*About this exercise*
Apart from the images, repeat the data below exactly as written.

(Saved entries)
====

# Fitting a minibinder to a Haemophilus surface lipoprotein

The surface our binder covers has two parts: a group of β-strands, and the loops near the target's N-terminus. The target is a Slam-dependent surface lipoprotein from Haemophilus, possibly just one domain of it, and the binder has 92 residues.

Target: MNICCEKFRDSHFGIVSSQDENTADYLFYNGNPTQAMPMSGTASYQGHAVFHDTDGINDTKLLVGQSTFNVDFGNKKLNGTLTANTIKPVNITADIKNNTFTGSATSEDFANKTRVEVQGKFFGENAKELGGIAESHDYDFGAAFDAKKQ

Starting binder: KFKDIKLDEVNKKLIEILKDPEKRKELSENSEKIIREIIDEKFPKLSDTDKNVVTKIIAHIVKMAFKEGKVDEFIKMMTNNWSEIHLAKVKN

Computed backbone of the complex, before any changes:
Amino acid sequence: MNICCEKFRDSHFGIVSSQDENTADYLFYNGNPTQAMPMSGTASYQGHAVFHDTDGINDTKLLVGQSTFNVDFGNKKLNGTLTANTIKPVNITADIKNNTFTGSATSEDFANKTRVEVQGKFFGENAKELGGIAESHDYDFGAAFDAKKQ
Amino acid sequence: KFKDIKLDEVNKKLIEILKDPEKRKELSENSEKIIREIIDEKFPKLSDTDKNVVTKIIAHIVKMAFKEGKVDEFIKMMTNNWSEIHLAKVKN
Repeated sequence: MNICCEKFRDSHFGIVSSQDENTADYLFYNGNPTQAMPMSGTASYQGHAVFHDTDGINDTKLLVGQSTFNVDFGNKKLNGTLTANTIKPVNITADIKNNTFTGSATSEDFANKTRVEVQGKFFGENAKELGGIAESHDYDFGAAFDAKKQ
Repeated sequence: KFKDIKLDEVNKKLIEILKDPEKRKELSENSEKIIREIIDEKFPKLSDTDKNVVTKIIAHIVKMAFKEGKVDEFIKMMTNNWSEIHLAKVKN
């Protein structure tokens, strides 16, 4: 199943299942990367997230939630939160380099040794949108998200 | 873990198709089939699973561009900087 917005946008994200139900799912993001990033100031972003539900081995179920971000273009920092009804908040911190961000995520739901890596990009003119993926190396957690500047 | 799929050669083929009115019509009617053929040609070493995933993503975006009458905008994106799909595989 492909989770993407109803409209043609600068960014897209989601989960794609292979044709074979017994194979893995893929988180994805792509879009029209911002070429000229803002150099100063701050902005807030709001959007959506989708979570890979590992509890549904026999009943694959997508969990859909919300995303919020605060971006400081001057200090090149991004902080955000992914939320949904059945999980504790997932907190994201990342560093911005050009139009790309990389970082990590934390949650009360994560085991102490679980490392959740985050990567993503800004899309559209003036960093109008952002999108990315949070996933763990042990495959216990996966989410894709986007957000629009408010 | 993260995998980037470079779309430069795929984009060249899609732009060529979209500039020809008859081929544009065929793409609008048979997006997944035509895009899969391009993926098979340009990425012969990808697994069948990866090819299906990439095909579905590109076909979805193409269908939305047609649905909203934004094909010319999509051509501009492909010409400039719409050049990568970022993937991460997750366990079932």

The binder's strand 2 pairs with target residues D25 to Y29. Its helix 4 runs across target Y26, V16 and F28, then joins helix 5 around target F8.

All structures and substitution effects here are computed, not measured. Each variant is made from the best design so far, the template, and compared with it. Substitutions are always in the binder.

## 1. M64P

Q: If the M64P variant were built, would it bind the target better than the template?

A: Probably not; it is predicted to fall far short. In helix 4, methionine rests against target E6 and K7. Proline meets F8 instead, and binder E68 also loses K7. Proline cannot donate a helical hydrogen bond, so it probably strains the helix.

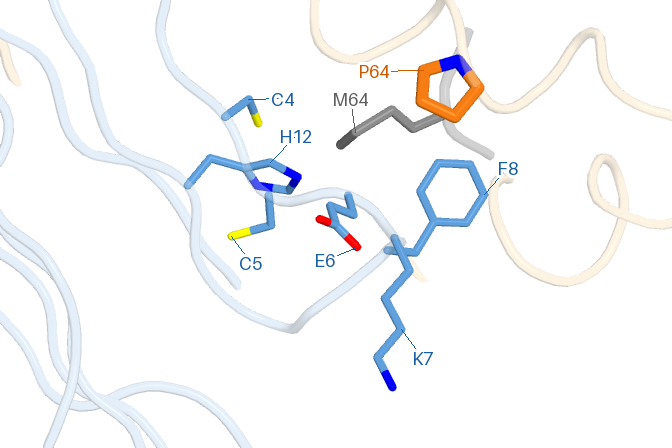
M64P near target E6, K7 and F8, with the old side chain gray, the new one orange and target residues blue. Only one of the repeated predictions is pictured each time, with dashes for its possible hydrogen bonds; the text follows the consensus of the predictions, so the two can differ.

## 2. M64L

====

*Task output*
# Fitting a minibinder to a Haemophilus surface lipoprotein

The surface our binder covers has two parts: a group of β-strands, and the loops near the target's N-terminus. The target is a Slam-dependent surface lipoprotein from Haemophilus, possibly just one domain of it, and the binder has 92 residues.

Target: MNICCEKFRDSHFGIVSSQDENTADYLFYNGNPTQAMPMSGTASYQGHAVFHDTDGINDTKLLVGQSTFNVDFGNKKLNGTLTANTIKPVNITADIKNNTFTGSATSEDFANKTRVEVQGKFFGENAKELGGIAESHDYDFGAAFDAKKQ

Starting binder: KFKDIKLDEVNKKLIEILKDPEKRKELSENSEKIIREIIDEKFPKLSDTDKNVVTKIIAHIVKMAFKEGKVDEFIKMMTNNWSEIHLAKVKN

Computed backbone of the complex, before any changes:
Amino acid sequence: MNICCEKFRDSHFGIVSSQDENTADYLFYNGNPTQAMPMSGTASYQGHAVFHDTDGINDTKLLVGQSTFNVDFGNKKLNGTLTANTIKPVNITADIKNNTFTGSATSEDFANKTRVEVQGKFFGENAKELGGIAESHDYDFGAAFDAKKQ
Amino acid sequence: KFKDIKLDEVNKKLIEILKDPEKRKELSENSEKIIREIIDEKFPKLSDTDKNVVTKIIAHIVKMAFKEGKVDEFIKMMTNNWSEIHLAKVKN
Repeated sequence: MNICCEKFRDSHFGIVSSQDENTADYLFYNGNPTQAMPMSGTASYQGHAVFHDTDGINDTKLLVGQSTFNVDFGNKKLNGTLTANTIKPVNITADIKNNTFTGSATSEDFANKTRVEVQGKFFGENAKELGGIAESHDYDFGAAFDAKKQ
Repeated sequence: KFKDIKLDEVNKKLIEILKDPEKRKELSENSEKIIREIIDEKFPKLSDTDKNVVTKIIAHIVKMAFKEGKVDEFIKMMTNNWSEIHLAKVKN
């Protein structure tokens, strides 16, 4: 199943299942990367997230939630939160380099040794949108998200 | 873990198709089939699973561009900087 917005946008994200139900799912993001990033100031972003539900081995179920971000273009920092009804908040911190961000995520739901890596990009003119993926190396957690500047 | 799929050669083929009115019509009617053929040609070493995933993503975006009458905008994106799909595989 492909989770993407109803409209043609600068960014897209989601989960794609292979044709074979017994194979893995893929988180994805792509879009029209911002070429000229803002150099100063701050902005807030709001959007959506989708979570890979590992509890549904026999009943694959997508969990859909919300995303919020605060971006400081001057200090090149991004902080955000992914939320949904059945999980504790997932907190994201990342560093911005050009139009790309990389970082990590934390949650009360994560085991102490679980490392959740985050990567993503800004899309559209003036960093109008952002999108990315949070996933763990042990495959216990996966989410894709986007957000629009408010 | 993260995998980037470079779309430069795929984009060249899609732009060529979209500039020809008859081929544009065929793409609008048979997006997944035509895009899969391009993926098979340009990425012969990808697994069948990866090819299906990439095909579905590109076909979805193409269908939305047609649905909203934004094909010319999509051509501009492909010409400039719409050049990568970022993937991460997750366990079932």

The binder's strand 2 pairs with target residues D25 to Y29. Its helix 4 runs across target Y26, V16 and F28, then joins helix 5 around target F8.

All structures and substitution effects here are computed, not measured. Each variant is made from the best design so far, the template, and compared with it. Substitutions are always in the binder.

## 1. M64P

Q: If the M64P variant were built, would it bind the target better than the template?

A: Probably not; it is predicted to fall far short. In helix 4, methionine rests against target E6 and K7. Proline meets F8 instead, and binder E68 also loses K7. Proline cannot donate a helical hydrogen bond, so it probably strains the helix.

M64P near target E6, K7 and F8, with the old side chain gray, the new one orange and target residues blue. Only one of the repeated predictions is pictured each time, with dashes for its possible hydrogen bonds; the text follows the consensus of the predictions, so the two can differ.

## 2. M64L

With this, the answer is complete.